Start of RECORDED DATA
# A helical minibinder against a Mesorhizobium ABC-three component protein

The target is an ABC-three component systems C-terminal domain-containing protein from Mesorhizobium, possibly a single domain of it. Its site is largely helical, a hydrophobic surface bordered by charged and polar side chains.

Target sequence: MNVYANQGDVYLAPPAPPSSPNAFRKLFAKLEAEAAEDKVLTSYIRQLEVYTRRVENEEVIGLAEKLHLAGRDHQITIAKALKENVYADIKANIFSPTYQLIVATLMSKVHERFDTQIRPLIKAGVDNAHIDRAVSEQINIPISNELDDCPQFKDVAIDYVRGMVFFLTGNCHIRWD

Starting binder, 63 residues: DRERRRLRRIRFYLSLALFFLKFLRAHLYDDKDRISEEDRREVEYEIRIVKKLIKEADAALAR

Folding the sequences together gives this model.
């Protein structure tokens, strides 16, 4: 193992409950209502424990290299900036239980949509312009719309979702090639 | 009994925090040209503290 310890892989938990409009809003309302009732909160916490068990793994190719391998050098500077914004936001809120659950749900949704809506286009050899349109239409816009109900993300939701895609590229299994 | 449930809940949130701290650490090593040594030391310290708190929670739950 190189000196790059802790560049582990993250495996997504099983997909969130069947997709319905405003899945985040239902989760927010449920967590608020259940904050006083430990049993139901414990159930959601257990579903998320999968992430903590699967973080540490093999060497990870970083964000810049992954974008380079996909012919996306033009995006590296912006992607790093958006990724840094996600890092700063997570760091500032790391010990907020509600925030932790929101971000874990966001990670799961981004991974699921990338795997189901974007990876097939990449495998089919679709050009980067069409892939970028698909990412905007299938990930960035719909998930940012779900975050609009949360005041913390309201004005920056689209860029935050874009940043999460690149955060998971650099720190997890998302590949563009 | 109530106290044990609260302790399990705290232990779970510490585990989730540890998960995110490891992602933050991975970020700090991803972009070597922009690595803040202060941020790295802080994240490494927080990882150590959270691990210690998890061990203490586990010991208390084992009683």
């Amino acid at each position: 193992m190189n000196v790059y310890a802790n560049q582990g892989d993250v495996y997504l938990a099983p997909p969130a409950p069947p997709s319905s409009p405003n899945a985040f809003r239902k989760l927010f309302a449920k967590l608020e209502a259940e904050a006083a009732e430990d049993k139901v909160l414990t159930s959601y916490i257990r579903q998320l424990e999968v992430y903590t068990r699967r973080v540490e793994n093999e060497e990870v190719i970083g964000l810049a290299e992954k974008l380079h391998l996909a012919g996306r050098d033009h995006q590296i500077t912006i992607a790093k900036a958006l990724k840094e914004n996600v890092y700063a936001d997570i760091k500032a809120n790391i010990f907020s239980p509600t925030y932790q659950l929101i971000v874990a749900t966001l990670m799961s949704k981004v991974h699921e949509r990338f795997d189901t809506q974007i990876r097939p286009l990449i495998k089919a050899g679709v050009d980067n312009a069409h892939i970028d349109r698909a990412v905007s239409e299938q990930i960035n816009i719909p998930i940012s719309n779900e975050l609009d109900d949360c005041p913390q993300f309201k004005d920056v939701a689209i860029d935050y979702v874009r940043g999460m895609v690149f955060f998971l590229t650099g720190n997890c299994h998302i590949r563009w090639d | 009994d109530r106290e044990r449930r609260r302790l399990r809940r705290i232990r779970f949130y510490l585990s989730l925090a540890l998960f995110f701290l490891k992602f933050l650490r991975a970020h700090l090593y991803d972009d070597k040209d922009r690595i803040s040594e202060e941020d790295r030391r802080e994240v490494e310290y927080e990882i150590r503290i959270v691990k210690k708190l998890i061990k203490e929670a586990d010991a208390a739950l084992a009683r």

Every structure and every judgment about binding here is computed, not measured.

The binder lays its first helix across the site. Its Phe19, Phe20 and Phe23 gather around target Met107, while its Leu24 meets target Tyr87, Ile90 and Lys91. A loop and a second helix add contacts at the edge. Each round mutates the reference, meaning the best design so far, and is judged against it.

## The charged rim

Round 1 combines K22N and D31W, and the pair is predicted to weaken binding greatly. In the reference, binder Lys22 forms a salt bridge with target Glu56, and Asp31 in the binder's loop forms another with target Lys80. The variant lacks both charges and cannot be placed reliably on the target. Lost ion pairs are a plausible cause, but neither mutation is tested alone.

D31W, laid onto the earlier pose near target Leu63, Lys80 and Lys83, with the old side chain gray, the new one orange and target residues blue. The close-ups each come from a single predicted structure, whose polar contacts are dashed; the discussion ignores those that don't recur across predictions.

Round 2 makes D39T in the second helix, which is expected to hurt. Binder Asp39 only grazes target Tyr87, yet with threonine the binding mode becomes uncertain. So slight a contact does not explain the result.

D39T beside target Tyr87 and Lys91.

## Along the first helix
End of RECORDED DATA
- PROBLEM: Your job is to return all lines above that hold the word "against".

- RESULT FOR THIS TASK:
# A helical minibinder against a Mesorhizobium ABC-three component protein
The binder lays its first helix across the site. Its Phe19, Phe20 and Phe23 gather around target Met107, while its Leu24 meets target Tyr87, Ile90 and Lys91. A loop and a second helix add contacts at the edge. Each round mutates the reference, meaning the best design so far, and is judged against it.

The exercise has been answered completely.